There are two main contexts in which most comedy consumers know Rich Vos. On NBC’s first incarnation of Last Comic Standing the viewing public got a taste of his aggressive, sarcastic style, albeit tamed a bit for mainstream television. Vos is also a regular on The Opie & Anthony Show and served as host for its 2006-2007 Traveling Virus Tour. That’s where audiences got to see and hear the rougher version of the comic, the one who was the first white performer to appear on Def Comedy Jam, who is often on the defense against his fellow comics for his malaprops and who habitually faced down arenas of rabid O&A fans.
It’s that second guy one might expect to hear on his third album, Still Empty Inside. Vos still tosses plenty of bombs and possesses admirable stores of bravado when it comes to interacting with a live audience. But Empty also provides something a little different: Vos is more personal, less in-your-face and even a bit vulnerable at times.

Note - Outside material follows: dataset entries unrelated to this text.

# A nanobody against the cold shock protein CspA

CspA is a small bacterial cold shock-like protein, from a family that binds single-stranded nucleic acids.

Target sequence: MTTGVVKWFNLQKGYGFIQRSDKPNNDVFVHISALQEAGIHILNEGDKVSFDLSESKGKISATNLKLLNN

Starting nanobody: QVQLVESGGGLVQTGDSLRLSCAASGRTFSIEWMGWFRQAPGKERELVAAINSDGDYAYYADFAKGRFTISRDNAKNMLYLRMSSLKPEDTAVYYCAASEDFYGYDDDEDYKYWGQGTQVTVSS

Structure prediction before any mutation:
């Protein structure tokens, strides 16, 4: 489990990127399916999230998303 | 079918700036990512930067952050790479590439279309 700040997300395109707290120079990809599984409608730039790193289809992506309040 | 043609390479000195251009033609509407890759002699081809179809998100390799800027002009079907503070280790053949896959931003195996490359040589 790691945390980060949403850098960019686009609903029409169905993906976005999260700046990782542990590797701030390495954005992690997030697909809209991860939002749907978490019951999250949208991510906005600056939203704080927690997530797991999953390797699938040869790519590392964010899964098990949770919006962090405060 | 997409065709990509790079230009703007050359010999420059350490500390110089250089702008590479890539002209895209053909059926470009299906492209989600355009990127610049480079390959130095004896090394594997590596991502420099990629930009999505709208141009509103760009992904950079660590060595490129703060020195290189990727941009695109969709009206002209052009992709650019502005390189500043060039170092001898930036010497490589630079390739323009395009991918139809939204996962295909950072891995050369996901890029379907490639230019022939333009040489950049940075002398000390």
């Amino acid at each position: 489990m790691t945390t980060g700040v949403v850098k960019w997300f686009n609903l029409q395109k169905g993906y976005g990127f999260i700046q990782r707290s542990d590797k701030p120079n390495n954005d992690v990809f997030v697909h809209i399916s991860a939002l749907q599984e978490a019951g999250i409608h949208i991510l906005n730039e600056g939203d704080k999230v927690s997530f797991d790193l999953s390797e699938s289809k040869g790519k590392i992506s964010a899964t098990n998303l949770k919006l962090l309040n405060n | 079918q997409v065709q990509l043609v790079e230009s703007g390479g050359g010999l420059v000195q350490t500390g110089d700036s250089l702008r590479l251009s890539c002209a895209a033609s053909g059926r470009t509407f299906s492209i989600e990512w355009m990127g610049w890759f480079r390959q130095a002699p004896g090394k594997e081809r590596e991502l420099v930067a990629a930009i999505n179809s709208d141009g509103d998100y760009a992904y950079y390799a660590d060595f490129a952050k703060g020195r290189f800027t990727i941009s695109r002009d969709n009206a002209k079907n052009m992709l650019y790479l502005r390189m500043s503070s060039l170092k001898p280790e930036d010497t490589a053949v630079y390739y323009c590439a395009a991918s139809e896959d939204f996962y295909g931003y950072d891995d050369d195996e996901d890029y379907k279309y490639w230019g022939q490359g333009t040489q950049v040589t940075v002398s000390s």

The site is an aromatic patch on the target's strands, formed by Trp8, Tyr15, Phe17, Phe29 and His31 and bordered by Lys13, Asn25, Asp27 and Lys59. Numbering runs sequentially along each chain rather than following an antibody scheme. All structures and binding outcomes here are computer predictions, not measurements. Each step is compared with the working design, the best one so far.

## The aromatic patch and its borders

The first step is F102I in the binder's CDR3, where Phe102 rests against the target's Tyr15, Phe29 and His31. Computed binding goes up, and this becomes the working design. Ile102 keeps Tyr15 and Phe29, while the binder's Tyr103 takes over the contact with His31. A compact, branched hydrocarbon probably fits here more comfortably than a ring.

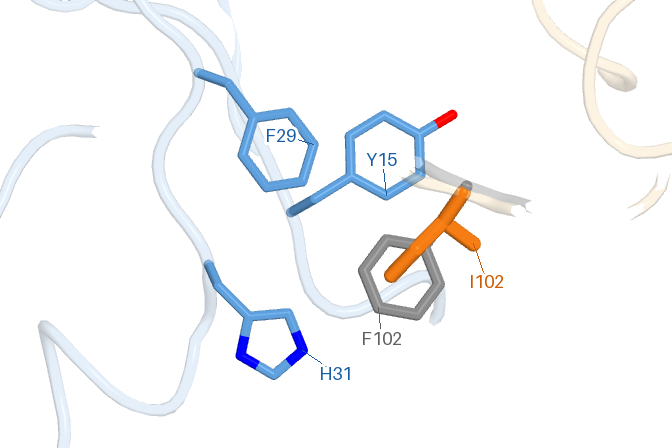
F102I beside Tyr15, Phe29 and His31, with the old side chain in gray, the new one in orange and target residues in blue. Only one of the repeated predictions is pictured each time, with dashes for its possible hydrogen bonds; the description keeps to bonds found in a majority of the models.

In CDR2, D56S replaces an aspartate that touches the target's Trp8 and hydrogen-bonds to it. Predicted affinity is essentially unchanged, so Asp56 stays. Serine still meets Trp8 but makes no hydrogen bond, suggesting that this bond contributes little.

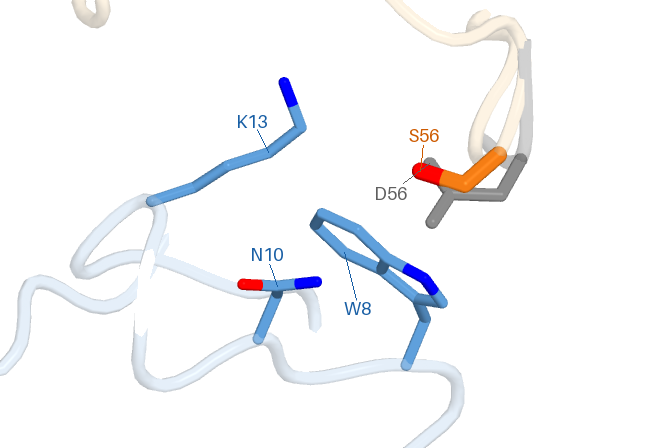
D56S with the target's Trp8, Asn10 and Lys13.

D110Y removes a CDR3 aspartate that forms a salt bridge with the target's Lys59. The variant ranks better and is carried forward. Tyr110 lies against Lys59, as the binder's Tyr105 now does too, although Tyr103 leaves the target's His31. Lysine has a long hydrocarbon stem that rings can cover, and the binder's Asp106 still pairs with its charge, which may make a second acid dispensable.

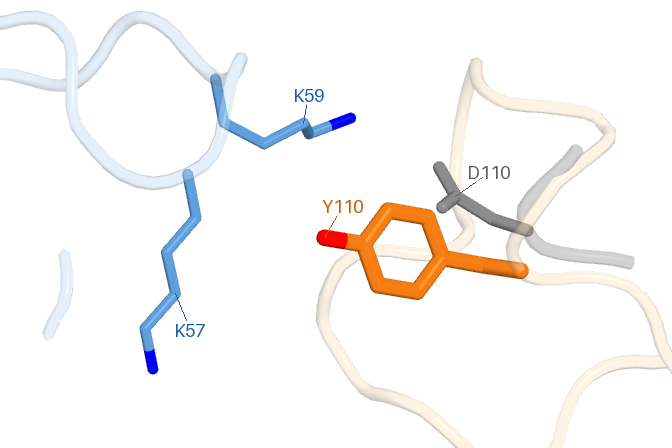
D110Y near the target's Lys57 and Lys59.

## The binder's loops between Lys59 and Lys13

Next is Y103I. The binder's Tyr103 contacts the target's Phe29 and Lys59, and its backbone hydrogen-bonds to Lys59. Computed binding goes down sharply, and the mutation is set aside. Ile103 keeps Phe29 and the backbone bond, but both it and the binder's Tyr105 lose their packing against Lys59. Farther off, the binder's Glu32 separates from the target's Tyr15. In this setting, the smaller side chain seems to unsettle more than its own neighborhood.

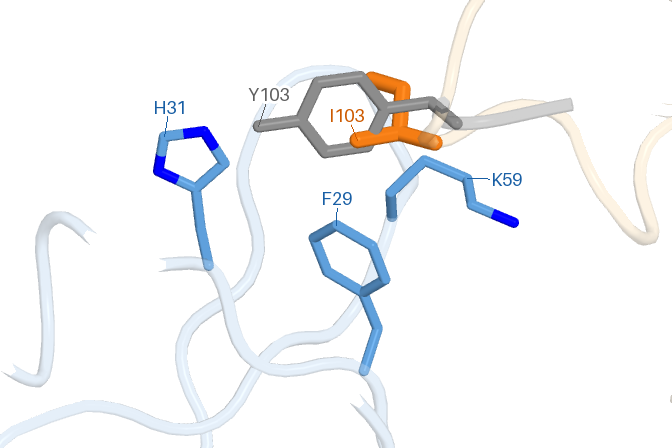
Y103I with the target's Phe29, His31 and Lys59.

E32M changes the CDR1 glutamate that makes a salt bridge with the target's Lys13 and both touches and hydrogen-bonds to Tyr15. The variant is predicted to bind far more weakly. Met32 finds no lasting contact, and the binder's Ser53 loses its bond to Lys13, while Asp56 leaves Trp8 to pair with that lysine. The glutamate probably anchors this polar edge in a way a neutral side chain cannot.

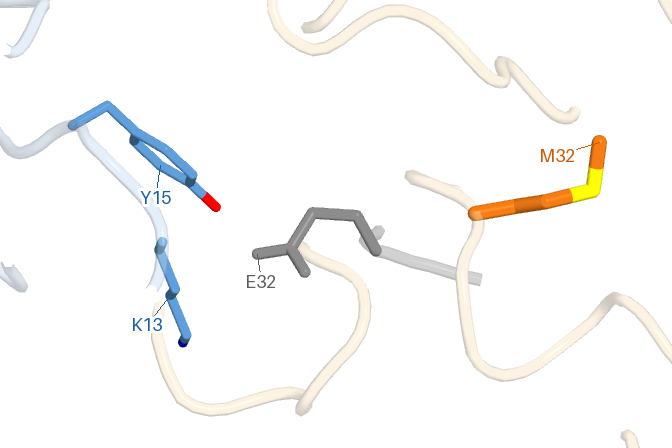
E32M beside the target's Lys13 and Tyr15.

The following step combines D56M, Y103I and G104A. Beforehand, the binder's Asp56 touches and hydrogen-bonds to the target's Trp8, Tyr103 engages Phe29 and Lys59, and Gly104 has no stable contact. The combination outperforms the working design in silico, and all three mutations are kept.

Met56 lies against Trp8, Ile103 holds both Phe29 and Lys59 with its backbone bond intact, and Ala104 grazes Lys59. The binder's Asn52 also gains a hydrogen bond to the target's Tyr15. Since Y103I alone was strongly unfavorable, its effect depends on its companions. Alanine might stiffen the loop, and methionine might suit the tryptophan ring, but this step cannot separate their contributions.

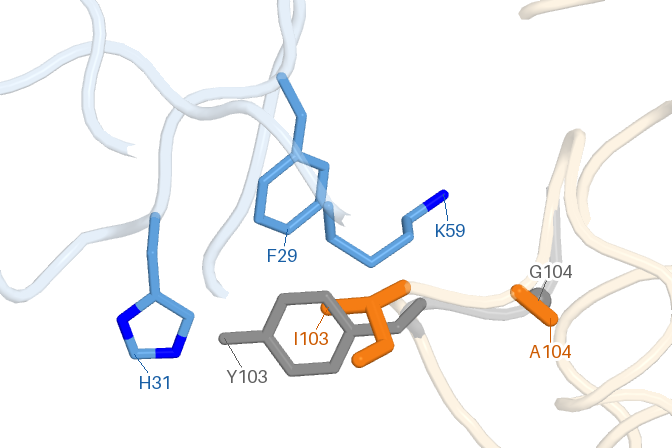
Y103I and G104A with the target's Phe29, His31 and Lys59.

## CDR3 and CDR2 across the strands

Not that he’s necessarily confessing anything new here. Vos has never hidden his past as an addict, and he has discussed what it means to be a good father. It’s Empty’s tone that is frequently different. When you’ve spent your whole career fending off not only your audience but sometimes your friends (in whose company the premium is placed on busting chops), you only have to open up a little bit for it to seem like a revelation.

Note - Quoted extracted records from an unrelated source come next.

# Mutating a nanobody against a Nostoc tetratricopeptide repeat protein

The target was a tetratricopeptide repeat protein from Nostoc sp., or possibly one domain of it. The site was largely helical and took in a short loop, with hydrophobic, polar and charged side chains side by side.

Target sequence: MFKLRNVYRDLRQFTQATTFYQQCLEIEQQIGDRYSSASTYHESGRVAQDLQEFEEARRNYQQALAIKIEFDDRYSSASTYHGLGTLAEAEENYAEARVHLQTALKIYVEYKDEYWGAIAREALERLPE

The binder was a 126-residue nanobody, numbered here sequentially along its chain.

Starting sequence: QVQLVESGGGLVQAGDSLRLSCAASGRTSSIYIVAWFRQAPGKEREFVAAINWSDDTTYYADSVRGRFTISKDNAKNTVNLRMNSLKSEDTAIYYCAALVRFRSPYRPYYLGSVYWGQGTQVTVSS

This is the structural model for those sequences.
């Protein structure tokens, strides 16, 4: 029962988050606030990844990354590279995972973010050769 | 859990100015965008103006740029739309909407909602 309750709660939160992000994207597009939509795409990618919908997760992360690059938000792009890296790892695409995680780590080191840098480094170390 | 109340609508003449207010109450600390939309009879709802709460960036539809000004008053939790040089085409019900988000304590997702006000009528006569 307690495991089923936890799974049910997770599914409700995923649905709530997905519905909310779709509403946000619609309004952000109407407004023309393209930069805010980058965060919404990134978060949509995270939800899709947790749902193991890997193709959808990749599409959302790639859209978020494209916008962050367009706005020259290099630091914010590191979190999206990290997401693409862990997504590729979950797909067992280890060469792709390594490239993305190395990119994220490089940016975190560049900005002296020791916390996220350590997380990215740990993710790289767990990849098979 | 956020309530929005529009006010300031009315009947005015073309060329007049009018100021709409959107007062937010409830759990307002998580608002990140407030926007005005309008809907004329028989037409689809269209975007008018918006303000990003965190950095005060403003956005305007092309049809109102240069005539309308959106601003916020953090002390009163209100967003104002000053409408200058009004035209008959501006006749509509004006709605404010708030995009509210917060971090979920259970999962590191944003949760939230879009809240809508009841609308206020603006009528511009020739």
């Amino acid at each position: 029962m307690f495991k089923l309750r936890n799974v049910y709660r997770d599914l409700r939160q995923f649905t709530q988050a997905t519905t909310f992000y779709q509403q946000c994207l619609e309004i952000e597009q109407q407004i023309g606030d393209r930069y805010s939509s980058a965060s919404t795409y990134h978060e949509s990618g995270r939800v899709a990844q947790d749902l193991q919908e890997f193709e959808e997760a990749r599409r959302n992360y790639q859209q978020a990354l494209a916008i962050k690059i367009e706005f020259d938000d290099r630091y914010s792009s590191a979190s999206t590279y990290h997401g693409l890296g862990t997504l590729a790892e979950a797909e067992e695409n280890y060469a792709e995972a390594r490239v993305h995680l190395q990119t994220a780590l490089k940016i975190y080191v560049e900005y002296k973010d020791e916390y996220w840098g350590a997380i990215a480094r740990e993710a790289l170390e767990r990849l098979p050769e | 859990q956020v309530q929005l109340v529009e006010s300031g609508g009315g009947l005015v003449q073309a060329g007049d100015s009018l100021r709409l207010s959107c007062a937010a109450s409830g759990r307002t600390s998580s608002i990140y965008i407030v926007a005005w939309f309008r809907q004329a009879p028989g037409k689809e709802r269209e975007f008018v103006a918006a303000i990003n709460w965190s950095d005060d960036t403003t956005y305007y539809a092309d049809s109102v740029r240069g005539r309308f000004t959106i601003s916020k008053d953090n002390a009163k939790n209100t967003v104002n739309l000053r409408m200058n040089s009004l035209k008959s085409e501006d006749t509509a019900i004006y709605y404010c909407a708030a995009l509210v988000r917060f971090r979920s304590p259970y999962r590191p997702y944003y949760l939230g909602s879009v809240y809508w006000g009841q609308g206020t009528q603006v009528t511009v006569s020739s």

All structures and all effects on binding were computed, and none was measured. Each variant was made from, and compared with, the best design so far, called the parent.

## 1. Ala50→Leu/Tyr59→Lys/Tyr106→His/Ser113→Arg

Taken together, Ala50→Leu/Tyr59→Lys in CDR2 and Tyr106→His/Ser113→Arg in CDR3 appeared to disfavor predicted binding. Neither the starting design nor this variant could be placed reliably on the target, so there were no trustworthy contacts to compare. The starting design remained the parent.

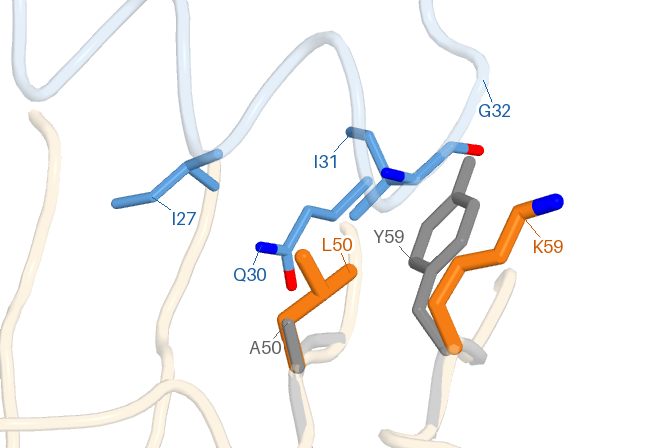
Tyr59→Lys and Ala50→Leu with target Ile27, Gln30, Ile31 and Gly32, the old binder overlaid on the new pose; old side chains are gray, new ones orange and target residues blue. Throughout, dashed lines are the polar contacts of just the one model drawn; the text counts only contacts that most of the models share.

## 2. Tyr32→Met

Vos kicked off his 2001 CD I’m Killing Here with a track called “Fuck ‘Em.” So opening the new one with the declaration “I Don’t Like ‘Em” isn’t terribly original. However, it does allow for a more direct comparison and highlights the shift in attitude. On the earlier album Vos came out on the attack at full volume. Here he is apathetic from the start. Introduced with blaring music to a cheering crowd, Vos warily demurs, “Stop. Let’s have a big hand for the other two guys.”
There are long beats, and the listener feels Vos gathering the energy to continue. He doesn’t like the first two comics. Or the guy taking tickets. Or the valet guy at the hotel. It’s a cleverly-constructed opening bit, and gives him a callback for the rest of the evening. If someone speaks out of turn, Vos just adds them to the pile of those he doesn’t like. It’s simple but effective; instead of blasting the audience, he can retreat a little in mock disgust and draw people in.

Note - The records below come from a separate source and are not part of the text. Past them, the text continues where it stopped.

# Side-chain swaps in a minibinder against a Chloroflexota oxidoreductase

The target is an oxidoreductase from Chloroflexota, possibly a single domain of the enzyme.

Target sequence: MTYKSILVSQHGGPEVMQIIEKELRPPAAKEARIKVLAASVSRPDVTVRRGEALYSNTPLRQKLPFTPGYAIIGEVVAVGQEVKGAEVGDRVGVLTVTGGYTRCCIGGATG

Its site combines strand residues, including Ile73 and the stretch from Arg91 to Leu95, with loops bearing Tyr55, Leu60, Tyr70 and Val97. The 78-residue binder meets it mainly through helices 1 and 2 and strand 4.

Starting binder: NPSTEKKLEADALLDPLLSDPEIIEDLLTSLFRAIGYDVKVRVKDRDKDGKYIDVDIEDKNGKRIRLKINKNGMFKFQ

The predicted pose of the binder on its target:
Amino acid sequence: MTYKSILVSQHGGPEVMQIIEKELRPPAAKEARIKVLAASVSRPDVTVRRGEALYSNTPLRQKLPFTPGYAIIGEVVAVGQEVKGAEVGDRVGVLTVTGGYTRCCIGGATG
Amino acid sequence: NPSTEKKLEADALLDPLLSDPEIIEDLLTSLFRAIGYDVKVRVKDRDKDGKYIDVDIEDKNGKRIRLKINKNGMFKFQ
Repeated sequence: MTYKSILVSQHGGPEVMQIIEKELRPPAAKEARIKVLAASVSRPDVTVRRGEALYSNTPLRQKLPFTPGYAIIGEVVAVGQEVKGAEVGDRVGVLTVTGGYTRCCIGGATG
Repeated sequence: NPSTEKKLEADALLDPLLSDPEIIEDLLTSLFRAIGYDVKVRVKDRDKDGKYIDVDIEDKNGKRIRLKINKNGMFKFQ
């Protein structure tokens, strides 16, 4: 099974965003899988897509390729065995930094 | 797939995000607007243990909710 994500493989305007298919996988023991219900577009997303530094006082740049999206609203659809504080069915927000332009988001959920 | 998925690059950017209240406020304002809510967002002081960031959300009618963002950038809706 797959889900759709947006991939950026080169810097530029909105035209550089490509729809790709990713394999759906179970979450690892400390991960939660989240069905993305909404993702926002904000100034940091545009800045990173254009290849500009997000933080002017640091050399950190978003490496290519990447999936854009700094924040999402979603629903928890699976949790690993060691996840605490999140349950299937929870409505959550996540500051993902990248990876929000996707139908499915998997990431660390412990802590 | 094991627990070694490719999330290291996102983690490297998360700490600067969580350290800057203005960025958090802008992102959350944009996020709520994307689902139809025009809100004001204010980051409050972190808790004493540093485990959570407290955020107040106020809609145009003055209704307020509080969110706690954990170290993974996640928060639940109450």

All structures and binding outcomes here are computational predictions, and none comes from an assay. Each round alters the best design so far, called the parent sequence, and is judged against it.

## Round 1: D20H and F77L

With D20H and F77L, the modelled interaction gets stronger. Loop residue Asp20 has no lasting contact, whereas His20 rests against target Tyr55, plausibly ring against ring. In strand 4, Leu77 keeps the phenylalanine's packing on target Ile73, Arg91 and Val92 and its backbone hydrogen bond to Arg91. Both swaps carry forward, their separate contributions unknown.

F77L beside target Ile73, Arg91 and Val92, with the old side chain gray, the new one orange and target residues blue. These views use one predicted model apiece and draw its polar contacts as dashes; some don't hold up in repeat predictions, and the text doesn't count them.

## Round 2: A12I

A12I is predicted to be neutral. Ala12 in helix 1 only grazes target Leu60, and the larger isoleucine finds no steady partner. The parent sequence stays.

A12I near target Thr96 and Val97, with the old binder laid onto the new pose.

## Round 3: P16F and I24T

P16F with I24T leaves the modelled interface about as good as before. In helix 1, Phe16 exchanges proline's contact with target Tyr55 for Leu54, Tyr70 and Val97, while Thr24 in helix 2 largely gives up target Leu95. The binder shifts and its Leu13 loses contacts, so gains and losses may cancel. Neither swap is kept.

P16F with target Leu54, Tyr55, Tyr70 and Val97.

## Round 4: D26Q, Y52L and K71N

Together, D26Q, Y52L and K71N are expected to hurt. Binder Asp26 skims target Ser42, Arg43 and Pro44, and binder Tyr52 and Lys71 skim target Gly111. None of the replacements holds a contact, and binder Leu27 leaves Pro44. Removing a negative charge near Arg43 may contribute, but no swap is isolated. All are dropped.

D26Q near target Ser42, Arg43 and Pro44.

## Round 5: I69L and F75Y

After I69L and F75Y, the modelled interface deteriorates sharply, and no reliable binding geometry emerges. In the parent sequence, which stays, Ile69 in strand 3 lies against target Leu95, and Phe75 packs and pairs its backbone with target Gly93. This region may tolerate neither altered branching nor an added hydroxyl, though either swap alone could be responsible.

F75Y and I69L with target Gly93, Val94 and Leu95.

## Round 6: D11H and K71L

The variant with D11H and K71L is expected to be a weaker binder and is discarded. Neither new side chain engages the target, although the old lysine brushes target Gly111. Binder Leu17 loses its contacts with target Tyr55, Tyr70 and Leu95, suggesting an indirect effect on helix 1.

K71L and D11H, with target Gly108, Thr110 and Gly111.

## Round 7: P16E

The title refers to Vos’s self-professed addiction to buying things to fill the void in his soul. It’s how he wound up buying a rabbit-fur hoodie, which led him to an unexpected ethical quandary when he was assigned a hybrid at a car-rental lot. It would be hypocritical of him, he says, to drive an environmentally friendly vehicle wearing rabbit fur.
Vos is clearly (and rightly) proud to declare he is 25 years sober. But, he adds, he is out of his mind in every other aspect of life. He’s obsessive-compulsive and just can’t let go of things or even people. One breakup early in his sobriety hit him especially hard, and he sought advice from his fellow 12-Steppers. That included Vos writing a letter describing his personal faults in detail, tying it to a helium balloon and letting it “go to God.” Instead, it went to a fourth floor balcony.
He also can’t let go of resentments and has waited 33 years for the chance to tell a store owner who denied him a cup of blueberry ice cream that he is never going back there again. There’s no real punchline to the story, and Vos might have been able to draw more out of it had he honed the idea a bit more. Naturally it’s still kind of charming in a sad, self-deprecating way.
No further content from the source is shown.